Up until now the real-world applicability of QKD has been hampered by its relatively low bit rate which is typically less than 10 kbit/sec for a 20 km fibre link. While sufficient for secure point-to-point links, such bit rates are too low for networks with many users. This is because in a network the secure key rate must be shared between many pairs of users. The Toshiba breakthrough allows a 100 times increase, to over 1 Mbit/sec for a 20 km link, enabling use on networks with thousands of users.
The advance stems from a single photon detector developed by Toshiba, which can work over 100-times faster than the conventional device. Toshiba claims that the detector is based on a compact and robust semiconductor device, making it suitable for use in real-world networks.

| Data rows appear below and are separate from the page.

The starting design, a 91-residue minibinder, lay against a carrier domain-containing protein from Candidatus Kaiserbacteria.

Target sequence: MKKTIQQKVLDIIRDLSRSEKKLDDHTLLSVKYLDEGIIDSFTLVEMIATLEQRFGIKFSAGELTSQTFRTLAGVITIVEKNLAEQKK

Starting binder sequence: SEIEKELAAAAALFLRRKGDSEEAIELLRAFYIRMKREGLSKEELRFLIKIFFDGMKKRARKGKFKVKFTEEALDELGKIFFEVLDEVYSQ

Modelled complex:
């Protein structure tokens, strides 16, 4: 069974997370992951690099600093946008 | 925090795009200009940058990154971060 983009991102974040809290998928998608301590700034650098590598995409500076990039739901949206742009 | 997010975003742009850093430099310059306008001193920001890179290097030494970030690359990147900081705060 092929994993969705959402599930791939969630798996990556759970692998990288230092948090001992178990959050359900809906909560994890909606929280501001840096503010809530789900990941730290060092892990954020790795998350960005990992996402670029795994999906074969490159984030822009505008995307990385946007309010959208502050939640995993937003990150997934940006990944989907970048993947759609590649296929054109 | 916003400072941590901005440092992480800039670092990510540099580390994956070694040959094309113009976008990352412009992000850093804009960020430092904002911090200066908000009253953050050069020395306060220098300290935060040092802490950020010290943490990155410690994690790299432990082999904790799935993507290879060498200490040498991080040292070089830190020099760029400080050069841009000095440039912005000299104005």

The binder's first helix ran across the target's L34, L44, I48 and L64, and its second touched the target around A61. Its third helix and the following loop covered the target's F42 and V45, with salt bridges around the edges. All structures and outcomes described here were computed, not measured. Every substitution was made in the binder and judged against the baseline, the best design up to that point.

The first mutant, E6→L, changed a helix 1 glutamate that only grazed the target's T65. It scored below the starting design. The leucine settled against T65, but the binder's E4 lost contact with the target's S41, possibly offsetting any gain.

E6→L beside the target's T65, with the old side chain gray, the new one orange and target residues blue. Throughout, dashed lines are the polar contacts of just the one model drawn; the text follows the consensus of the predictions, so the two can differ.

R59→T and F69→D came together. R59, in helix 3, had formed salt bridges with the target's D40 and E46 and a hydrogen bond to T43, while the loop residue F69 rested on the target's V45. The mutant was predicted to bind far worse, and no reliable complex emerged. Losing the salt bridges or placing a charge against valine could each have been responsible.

In a parallel development, the Toshiba team has also designed and successfully implemented hardware (based on their older kb/s technology) in the first QKD network launched today in Vienna. This network is the product of a collaboration of 41 QKD R&D teams across Europe funded by the EC through the Integrated Project SECOQC.

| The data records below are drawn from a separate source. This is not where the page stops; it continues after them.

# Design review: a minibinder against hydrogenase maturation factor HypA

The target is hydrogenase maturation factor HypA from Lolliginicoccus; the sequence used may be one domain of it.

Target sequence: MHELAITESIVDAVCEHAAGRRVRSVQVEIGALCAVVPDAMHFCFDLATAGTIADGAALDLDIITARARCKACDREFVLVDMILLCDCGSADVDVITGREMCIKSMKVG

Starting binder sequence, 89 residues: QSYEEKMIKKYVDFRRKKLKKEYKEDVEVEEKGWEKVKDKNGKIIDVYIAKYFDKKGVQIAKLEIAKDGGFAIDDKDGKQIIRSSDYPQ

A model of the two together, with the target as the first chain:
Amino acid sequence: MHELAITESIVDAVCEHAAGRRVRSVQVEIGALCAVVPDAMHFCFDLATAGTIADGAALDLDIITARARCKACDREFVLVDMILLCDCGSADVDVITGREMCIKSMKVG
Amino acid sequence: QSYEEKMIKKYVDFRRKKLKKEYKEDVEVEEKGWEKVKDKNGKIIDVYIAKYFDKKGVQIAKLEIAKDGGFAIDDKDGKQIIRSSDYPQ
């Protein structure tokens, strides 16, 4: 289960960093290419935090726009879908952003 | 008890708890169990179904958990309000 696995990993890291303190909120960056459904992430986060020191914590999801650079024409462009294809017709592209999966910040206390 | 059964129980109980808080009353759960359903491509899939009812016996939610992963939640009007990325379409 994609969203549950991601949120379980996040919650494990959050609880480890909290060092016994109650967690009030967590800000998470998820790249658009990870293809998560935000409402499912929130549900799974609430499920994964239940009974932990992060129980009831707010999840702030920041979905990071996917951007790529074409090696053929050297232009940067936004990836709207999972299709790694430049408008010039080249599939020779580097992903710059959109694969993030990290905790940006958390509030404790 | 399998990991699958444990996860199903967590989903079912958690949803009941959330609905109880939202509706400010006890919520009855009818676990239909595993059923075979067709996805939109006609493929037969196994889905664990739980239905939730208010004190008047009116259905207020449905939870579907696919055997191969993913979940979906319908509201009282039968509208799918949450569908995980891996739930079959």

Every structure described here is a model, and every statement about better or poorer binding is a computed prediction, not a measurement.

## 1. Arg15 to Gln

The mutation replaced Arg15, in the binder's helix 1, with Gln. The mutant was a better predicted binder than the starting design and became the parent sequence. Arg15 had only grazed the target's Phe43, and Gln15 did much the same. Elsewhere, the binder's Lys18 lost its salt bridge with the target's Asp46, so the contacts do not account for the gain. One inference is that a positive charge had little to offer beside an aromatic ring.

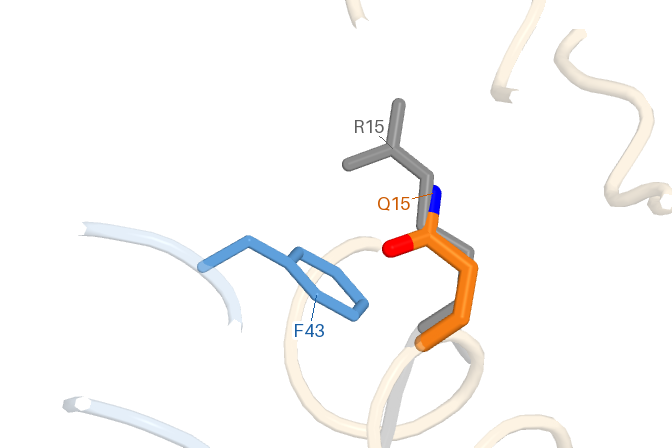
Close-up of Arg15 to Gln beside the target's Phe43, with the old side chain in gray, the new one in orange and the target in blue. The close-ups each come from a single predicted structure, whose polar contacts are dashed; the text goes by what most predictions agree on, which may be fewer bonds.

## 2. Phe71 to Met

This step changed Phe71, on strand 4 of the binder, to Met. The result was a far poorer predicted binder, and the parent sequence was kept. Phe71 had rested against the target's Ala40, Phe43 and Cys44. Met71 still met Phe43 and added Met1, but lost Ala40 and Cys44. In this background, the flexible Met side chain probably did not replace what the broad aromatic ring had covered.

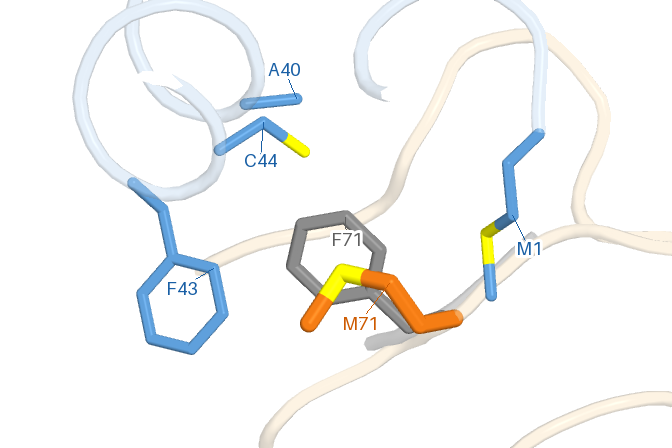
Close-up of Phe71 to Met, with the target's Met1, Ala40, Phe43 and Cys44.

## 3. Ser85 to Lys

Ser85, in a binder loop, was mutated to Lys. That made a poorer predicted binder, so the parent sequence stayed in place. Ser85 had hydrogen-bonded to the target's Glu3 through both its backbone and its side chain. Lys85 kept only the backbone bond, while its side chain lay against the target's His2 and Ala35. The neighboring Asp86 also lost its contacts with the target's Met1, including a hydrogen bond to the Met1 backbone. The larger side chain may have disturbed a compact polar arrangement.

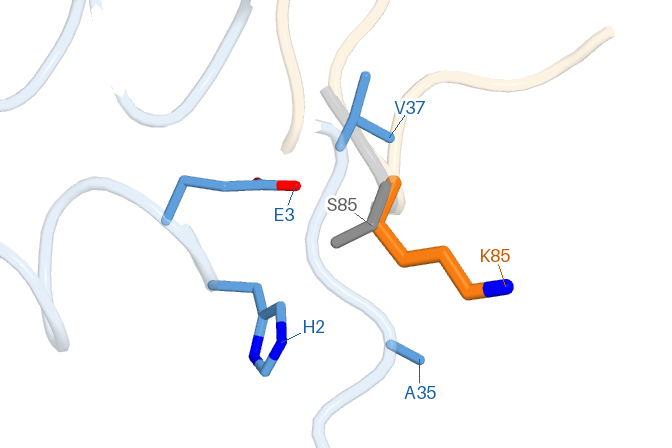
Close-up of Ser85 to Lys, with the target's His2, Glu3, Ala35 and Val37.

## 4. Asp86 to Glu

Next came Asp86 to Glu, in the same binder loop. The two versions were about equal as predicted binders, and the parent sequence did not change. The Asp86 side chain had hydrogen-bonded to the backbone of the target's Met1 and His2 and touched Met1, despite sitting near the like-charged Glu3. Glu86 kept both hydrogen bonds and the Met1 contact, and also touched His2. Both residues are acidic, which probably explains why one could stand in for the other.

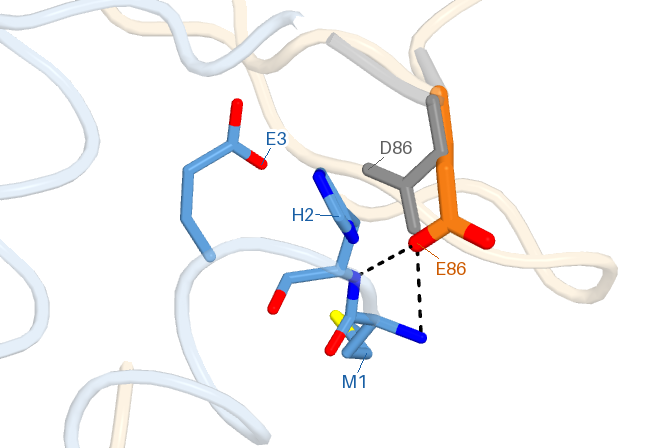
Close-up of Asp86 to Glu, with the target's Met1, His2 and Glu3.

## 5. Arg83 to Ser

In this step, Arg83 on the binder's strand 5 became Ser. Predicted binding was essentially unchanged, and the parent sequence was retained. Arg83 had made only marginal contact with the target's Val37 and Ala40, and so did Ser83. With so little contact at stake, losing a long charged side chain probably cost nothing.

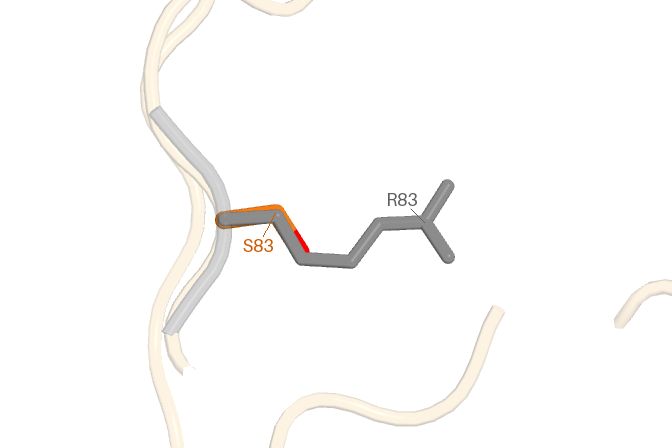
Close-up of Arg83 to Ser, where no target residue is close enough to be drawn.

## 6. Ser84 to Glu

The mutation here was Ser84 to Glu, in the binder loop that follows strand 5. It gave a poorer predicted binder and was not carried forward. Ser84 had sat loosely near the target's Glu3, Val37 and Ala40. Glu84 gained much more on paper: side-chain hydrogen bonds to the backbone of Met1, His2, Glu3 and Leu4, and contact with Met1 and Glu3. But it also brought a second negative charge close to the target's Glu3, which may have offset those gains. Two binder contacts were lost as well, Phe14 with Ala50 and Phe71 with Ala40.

Dr Andrew Shields, who leads the Quantum Information Group at CRL, commented "Together, the dramatic increase in bit rate and the possibility of network deployment, herald a breakthrough in the applicability of QKD technology. We plan now to develop a fully functional prototype of the high bit rate QKD system for use in quantum networks."
Technology background
Cryptography, the science of information security, is essential to protect electronic business communication and e-commerce, enabling, for example, confidentiality, identification of users and validation of transactions. All of these applications rely upon digital keys, which are shared between the legitimate users, but must be kept secret from everyone else. Maintaining the ability to distribute keys securely is thus one of the most important battlefields in the cryptography arms race. It is essential to be able to distribute keys between users securely. Furthermore, in order to protect the system from crypto-analysis or key theft it is important to change the keys frequently.

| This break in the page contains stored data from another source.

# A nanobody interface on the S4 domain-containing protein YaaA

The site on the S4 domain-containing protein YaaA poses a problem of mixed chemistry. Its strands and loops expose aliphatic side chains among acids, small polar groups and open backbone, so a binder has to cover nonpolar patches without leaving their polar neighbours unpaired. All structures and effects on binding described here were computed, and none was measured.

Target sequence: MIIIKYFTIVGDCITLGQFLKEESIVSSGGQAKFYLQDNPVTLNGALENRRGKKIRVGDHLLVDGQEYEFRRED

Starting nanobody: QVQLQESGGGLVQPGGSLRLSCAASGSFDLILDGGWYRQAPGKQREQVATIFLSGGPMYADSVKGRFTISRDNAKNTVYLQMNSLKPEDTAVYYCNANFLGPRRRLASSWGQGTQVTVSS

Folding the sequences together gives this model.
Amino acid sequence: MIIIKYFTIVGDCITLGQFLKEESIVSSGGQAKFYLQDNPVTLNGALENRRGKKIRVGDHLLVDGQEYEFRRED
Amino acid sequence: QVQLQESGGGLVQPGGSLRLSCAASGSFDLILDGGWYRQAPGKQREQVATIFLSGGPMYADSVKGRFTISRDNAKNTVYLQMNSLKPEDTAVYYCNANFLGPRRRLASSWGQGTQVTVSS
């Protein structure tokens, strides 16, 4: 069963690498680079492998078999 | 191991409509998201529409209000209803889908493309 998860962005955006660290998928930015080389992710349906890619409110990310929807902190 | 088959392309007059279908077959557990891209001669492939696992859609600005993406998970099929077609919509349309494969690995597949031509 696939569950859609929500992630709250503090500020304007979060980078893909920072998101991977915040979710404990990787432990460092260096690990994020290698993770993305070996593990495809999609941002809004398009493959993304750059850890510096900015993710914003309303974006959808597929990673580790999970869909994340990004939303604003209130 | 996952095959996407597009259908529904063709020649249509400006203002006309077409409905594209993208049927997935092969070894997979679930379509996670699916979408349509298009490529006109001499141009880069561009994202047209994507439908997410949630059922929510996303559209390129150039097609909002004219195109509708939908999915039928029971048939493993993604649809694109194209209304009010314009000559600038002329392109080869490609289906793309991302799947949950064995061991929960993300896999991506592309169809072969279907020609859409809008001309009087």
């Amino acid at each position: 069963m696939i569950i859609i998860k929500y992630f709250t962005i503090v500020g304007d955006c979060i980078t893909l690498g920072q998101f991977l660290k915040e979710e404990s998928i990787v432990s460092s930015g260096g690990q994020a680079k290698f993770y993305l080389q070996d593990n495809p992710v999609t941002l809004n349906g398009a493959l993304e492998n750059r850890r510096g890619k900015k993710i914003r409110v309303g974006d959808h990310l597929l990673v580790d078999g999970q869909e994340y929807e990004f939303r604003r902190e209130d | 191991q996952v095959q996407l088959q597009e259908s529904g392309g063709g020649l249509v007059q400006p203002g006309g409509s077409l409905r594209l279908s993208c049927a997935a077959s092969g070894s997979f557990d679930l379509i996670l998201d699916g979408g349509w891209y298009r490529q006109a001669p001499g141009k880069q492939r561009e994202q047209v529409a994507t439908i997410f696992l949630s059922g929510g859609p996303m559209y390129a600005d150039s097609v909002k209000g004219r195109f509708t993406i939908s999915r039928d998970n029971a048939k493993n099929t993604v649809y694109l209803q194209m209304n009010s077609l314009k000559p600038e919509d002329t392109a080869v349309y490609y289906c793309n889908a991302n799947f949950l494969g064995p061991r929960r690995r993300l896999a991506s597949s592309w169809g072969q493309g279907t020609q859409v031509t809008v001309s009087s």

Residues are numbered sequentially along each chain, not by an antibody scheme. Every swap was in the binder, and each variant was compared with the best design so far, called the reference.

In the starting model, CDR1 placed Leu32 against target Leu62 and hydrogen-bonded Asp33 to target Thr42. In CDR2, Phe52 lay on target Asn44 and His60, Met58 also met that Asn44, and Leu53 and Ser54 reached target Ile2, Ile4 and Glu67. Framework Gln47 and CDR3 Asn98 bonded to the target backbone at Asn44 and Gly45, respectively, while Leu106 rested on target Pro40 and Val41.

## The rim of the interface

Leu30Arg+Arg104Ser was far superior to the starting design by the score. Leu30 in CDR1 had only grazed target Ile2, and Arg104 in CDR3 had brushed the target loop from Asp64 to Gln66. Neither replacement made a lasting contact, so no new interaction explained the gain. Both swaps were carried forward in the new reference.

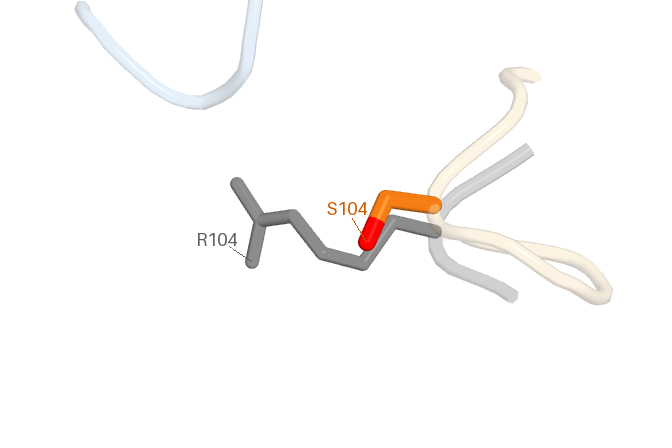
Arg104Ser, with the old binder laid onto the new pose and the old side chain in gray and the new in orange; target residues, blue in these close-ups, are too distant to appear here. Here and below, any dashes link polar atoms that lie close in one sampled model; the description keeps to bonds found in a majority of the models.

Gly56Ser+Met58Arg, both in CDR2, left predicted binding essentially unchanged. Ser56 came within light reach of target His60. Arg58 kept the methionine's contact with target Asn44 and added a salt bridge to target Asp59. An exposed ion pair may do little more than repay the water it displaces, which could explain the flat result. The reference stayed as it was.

QKD relies on sending encoding single photons (particle of light) along the fibre. Any attempt by a hacker to intercept these photons scrambles their encoding, alerting the users that their key is not secret. The Toshiba QKD system uses a one-way architecture and the decoy protocol, which has been proven to satisfy 'unconditional secrecy', meaning that the security does not rely on assumptions about the technology available to an eavesdropper. This is the most stringent security criterion.
Current QKD systems are limited by the semiconductor devices (avalanche photodiodes) used to detect the single photons. One photon triggers an avalanche of millions of electrons in this semiconductor device which can be sensed by electrical circuitry in the QKD system. The problem in present systems is that some of these avalanche electrons can be trapped in the device and later stimulate a second spurious detection count. As these noise counts cause errors in the key, current detectors must be operated with long dead times to allow the decay of any trapped electrons. This limits the clock rate of current QKD systems to around 10 MHz and thus the secure key bit rate to under 10 kbit/sec for a 20 km fibre.
The Toshiba team has devised a method to detect much weaker electron avalanches. This strongly reduces the chance for an electron to be trapped, allowing the detector to be operated at much faster rates. Using this method Toshiba has increased the clock rate of their QKD system to 1.036 GHz, approaching the value used in conventional optical communications. This allows a raw bit rate of 9 Mbit/sec over 20 km of fibre, which in turn provides 1.02 Mbit/sec of secure key.
The new system also displays record bit rates for longer optical fibre lengths. For a 100 km fibre the secure bit rate is 10.1 kbit/sec. This is over an order of magnitude higher than previously reported values.
Part of this work was funded by the EC Framework 6 Information Society Technologies programme through the Integrated Project SECOQC.